Task objective: Please copy every line from the following entries in which the word "maturation" appears.
-------
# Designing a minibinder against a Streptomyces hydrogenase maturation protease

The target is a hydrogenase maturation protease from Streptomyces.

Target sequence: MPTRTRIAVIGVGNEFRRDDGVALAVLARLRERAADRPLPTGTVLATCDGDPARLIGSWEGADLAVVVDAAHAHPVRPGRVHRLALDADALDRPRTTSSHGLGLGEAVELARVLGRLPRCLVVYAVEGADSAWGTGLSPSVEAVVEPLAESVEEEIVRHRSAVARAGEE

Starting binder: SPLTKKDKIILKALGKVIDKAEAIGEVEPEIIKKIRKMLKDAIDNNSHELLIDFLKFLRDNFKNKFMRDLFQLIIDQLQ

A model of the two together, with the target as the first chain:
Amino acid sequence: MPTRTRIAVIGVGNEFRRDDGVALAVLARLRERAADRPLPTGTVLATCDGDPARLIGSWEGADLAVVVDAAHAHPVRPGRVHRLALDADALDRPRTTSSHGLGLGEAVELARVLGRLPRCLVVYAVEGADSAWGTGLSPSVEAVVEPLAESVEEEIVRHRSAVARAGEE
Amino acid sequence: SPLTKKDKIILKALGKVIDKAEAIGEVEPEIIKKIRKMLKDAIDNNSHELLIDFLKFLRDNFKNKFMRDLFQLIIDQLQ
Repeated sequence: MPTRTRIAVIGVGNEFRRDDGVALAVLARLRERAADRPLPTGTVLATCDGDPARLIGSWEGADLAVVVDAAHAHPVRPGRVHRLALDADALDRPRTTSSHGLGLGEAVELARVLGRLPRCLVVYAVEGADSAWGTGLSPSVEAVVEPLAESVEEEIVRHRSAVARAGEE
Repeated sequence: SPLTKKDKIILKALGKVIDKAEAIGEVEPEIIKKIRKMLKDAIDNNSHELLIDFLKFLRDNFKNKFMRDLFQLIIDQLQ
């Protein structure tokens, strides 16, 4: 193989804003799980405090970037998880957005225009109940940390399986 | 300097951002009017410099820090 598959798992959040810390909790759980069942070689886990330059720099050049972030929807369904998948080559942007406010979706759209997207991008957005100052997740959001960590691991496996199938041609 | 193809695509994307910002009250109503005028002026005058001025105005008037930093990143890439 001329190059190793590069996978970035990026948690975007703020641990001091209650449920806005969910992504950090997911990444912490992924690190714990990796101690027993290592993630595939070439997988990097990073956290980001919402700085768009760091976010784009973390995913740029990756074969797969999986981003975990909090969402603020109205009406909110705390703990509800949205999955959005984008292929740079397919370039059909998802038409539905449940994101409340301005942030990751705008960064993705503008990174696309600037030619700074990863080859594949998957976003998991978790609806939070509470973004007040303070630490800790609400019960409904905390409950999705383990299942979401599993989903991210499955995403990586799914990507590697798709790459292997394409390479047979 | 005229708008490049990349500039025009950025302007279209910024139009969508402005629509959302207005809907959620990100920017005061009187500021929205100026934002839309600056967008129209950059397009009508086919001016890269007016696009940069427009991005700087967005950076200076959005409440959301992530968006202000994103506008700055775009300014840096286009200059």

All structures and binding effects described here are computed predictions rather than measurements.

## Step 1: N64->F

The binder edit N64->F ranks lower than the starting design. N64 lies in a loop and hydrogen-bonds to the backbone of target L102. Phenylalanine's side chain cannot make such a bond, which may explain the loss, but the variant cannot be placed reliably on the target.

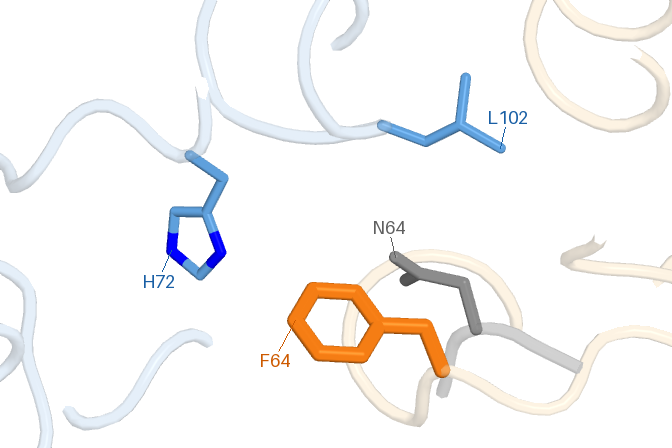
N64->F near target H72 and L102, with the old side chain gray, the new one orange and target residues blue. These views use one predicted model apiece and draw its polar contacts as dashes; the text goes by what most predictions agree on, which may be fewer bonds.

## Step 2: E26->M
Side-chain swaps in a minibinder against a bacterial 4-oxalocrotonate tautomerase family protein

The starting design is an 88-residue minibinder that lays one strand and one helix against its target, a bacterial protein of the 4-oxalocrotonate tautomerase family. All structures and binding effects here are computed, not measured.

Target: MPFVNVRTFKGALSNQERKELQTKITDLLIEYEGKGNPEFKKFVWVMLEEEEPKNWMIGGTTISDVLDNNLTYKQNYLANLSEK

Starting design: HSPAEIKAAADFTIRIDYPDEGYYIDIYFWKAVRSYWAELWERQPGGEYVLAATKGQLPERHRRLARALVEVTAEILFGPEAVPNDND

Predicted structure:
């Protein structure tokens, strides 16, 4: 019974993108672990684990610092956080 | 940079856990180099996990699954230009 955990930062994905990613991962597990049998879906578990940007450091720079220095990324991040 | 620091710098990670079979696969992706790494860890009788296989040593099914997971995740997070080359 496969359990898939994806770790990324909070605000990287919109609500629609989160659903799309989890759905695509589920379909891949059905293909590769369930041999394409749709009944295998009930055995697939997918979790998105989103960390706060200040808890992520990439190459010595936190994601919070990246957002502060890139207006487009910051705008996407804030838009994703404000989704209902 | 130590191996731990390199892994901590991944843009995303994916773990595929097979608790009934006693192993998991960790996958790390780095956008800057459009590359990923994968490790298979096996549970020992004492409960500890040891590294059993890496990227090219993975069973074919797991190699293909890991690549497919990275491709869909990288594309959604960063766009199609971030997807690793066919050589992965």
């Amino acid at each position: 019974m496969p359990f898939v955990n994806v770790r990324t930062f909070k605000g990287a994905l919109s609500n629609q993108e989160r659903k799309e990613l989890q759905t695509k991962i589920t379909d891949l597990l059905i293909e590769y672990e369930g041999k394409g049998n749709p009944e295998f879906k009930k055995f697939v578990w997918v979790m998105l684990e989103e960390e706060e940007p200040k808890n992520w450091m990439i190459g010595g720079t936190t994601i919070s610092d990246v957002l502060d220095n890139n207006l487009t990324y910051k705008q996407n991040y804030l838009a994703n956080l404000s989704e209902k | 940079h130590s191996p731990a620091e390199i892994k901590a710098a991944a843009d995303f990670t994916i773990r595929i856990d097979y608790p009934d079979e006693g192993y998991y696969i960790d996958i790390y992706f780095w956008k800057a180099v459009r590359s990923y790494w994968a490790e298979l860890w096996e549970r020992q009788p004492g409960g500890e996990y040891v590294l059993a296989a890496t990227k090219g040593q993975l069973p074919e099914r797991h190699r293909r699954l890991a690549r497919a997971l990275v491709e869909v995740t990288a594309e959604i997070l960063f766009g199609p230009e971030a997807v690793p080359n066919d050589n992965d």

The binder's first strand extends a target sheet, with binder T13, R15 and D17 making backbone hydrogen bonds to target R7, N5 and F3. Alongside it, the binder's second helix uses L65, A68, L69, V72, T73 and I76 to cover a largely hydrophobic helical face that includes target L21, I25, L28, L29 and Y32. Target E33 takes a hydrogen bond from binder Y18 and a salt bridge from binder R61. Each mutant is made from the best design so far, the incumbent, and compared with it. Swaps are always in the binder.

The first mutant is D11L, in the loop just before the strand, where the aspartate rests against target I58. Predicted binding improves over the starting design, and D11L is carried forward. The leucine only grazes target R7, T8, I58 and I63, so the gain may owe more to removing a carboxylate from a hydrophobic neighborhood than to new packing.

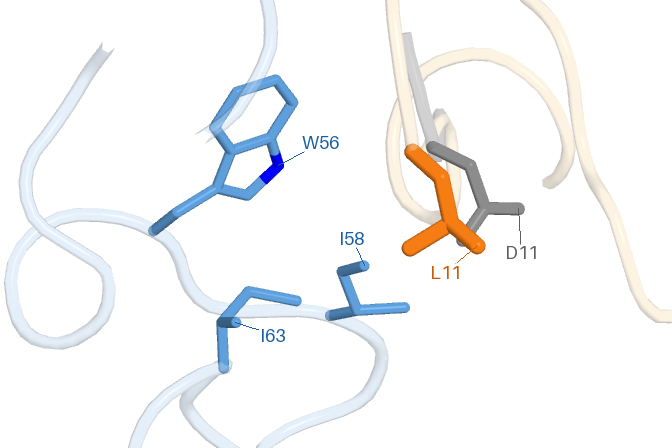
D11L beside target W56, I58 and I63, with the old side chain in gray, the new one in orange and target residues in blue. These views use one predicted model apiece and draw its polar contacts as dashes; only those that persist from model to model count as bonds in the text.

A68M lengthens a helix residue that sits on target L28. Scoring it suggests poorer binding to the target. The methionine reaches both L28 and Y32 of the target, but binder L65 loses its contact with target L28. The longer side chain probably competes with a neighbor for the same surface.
-------
Response:
# Designing a minibinder against a Streptomyces hydrogenase maturation protease
The target is a hydrogenase maturation protease from Streptomyces.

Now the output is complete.